D’autres témoignages accablants

Pendant que le CIUSSS MCQ poursuit son travail d’inspection, plusieurs personnes ont continué de se manifester pour dénoncer les pratiques des exploitants des résidences Chemin du Roy.

D’anciens travailleurs, affectés à la cuisine, à la maintenance ou aux soins infirmiers ont notamment contacté Le Nouvelliste pour corroborer ce que des résidents ont déjà dénoncé ou pour surenchérir sur leurs propos.

On fait entre autres valoir que la gestion des stocks de nourriture laisse à désirer et que l’endroit serait infesté de vermine. Tous affirment avoir eu à s’occuper de résidents en perte cognitive, errants et laissés à eux-mêmes, faute de surveillance.

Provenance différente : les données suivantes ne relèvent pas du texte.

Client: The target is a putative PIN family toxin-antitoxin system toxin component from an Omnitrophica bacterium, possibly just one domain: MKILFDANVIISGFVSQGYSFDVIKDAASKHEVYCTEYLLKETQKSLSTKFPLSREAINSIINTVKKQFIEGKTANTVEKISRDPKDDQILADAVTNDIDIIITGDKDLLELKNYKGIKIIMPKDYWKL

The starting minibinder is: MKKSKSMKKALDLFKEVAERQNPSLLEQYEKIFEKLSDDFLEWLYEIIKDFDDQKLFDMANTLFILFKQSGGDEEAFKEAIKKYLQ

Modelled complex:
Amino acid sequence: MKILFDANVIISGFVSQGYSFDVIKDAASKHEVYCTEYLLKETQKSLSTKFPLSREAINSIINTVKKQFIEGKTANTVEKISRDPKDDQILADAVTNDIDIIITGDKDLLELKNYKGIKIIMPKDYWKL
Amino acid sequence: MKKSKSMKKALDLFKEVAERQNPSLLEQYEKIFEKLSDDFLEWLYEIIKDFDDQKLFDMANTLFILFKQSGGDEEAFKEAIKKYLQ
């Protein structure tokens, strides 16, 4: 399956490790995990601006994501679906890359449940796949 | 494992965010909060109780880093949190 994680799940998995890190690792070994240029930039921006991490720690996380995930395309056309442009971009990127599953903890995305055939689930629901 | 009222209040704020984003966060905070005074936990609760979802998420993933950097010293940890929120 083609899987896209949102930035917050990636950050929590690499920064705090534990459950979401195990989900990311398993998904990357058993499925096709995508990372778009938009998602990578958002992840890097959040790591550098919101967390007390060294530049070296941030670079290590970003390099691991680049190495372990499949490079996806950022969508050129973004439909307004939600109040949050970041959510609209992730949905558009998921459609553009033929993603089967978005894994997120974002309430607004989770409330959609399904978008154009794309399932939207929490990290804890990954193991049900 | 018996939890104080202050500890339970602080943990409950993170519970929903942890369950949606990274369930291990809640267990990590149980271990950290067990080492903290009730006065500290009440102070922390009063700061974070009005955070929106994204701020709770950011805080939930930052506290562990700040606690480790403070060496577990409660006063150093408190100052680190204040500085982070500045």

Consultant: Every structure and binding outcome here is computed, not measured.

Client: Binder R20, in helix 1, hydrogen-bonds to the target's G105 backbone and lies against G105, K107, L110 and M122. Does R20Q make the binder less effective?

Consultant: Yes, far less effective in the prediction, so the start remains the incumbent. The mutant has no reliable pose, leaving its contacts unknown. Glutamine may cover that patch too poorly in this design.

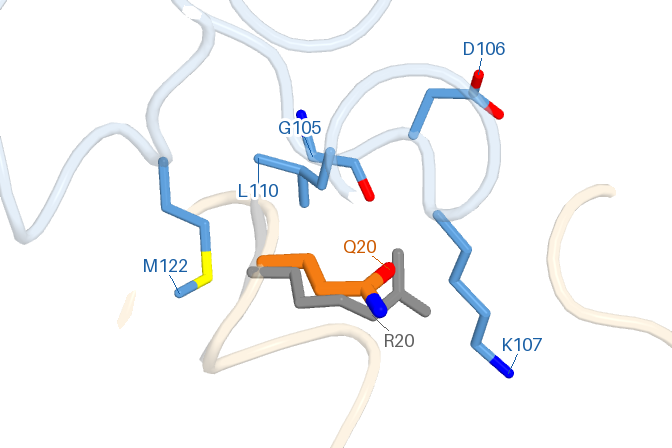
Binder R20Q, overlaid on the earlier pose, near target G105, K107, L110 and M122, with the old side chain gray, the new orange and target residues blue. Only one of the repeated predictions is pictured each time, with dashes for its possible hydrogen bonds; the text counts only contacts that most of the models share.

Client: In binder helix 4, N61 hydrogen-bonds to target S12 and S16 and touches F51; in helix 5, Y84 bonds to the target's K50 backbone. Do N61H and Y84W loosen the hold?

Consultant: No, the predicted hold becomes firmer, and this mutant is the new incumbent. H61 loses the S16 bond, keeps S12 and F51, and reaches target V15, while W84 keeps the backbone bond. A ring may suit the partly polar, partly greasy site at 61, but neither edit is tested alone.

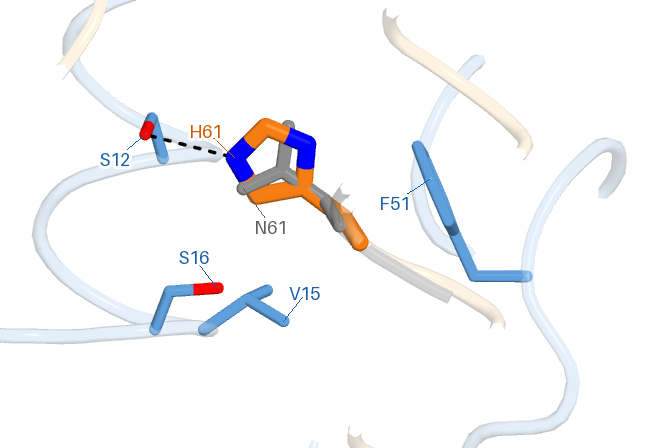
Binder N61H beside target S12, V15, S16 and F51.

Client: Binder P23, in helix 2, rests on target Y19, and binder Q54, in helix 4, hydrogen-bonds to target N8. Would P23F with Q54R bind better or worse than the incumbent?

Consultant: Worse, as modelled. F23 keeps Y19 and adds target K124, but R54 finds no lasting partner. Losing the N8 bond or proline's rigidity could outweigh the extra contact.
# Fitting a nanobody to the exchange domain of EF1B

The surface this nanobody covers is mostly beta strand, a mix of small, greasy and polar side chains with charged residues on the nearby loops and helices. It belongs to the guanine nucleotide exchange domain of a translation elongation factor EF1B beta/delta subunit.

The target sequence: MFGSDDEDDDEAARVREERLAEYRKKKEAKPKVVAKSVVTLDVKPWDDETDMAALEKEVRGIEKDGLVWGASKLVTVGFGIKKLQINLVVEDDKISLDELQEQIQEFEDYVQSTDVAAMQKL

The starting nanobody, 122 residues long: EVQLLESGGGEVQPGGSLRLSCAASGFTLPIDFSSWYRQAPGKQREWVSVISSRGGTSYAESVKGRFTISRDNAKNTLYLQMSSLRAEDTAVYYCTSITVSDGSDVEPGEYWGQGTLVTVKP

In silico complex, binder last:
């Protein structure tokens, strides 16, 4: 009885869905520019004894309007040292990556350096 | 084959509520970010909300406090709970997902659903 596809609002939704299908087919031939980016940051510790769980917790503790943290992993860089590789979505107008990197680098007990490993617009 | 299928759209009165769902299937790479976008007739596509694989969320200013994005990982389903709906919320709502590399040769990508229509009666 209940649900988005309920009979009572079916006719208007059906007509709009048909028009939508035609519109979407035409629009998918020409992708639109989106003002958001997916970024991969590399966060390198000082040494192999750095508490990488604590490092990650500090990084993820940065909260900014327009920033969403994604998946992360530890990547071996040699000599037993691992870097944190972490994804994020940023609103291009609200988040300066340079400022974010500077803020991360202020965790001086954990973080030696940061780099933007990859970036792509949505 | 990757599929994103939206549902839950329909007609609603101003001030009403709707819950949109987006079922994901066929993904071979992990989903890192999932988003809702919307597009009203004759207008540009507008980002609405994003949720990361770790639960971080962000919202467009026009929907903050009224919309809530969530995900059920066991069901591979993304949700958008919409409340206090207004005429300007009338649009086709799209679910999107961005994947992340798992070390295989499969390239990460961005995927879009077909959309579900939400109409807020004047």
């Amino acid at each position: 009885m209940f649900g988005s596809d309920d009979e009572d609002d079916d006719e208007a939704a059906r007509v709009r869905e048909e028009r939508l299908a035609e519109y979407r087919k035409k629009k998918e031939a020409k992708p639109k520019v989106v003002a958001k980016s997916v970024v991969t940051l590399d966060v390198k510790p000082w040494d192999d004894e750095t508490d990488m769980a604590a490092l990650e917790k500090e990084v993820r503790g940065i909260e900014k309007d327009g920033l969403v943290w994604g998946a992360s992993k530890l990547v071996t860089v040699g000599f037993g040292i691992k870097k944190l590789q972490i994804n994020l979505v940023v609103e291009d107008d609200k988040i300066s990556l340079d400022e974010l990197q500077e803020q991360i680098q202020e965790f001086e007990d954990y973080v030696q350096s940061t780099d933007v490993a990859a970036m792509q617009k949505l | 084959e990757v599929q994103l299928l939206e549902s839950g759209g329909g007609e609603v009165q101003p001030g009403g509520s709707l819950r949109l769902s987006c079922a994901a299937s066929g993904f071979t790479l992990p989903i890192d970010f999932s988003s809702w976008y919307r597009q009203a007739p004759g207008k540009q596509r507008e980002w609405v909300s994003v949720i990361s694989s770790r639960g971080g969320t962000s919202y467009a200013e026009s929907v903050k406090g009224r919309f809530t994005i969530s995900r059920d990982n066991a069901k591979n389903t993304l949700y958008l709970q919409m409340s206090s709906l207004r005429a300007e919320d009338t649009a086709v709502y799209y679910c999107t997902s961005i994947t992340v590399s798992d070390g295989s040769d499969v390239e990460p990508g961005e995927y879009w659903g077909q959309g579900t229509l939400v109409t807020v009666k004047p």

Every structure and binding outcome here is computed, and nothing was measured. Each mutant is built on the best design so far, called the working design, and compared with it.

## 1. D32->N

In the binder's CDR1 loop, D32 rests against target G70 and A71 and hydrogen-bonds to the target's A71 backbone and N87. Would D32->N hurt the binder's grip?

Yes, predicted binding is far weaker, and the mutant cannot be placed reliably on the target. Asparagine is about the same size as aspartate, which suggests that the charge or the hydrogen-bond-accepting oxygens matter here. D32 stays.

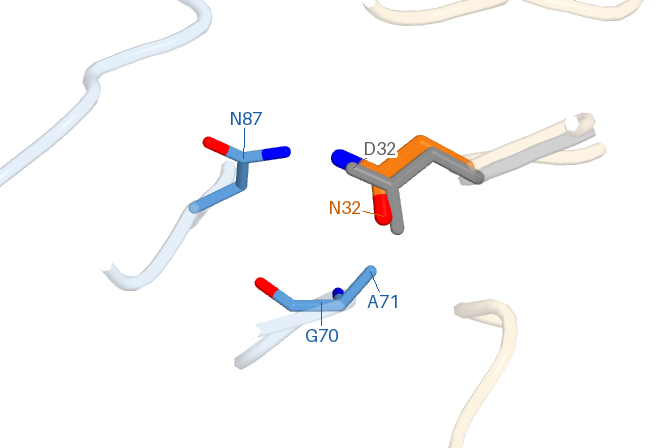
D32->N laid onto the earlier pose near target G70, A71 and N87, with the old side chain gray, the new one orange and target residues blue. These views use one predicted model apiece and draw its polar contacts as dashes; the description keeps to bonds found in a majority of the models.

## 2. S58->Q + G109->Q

Une ancienne infirmière confirme, comme le rapportait Le Nouvelliste, que les soins n’étaient pas donnés adéquatement à des usagers de la résidence Le Cénacle St-Pierre. «Mea culpa, lance-t-elle, mais on n’avait tout simplement pas le temps ou les ressources». Elle soutient que les suivis de dossiers étaient défaillants, lorsqu’ils n’étaient tout simplement pas inexistants. Elle ajoute que le roulement de personnel était constant, occasionnant des vacances de postes continuels.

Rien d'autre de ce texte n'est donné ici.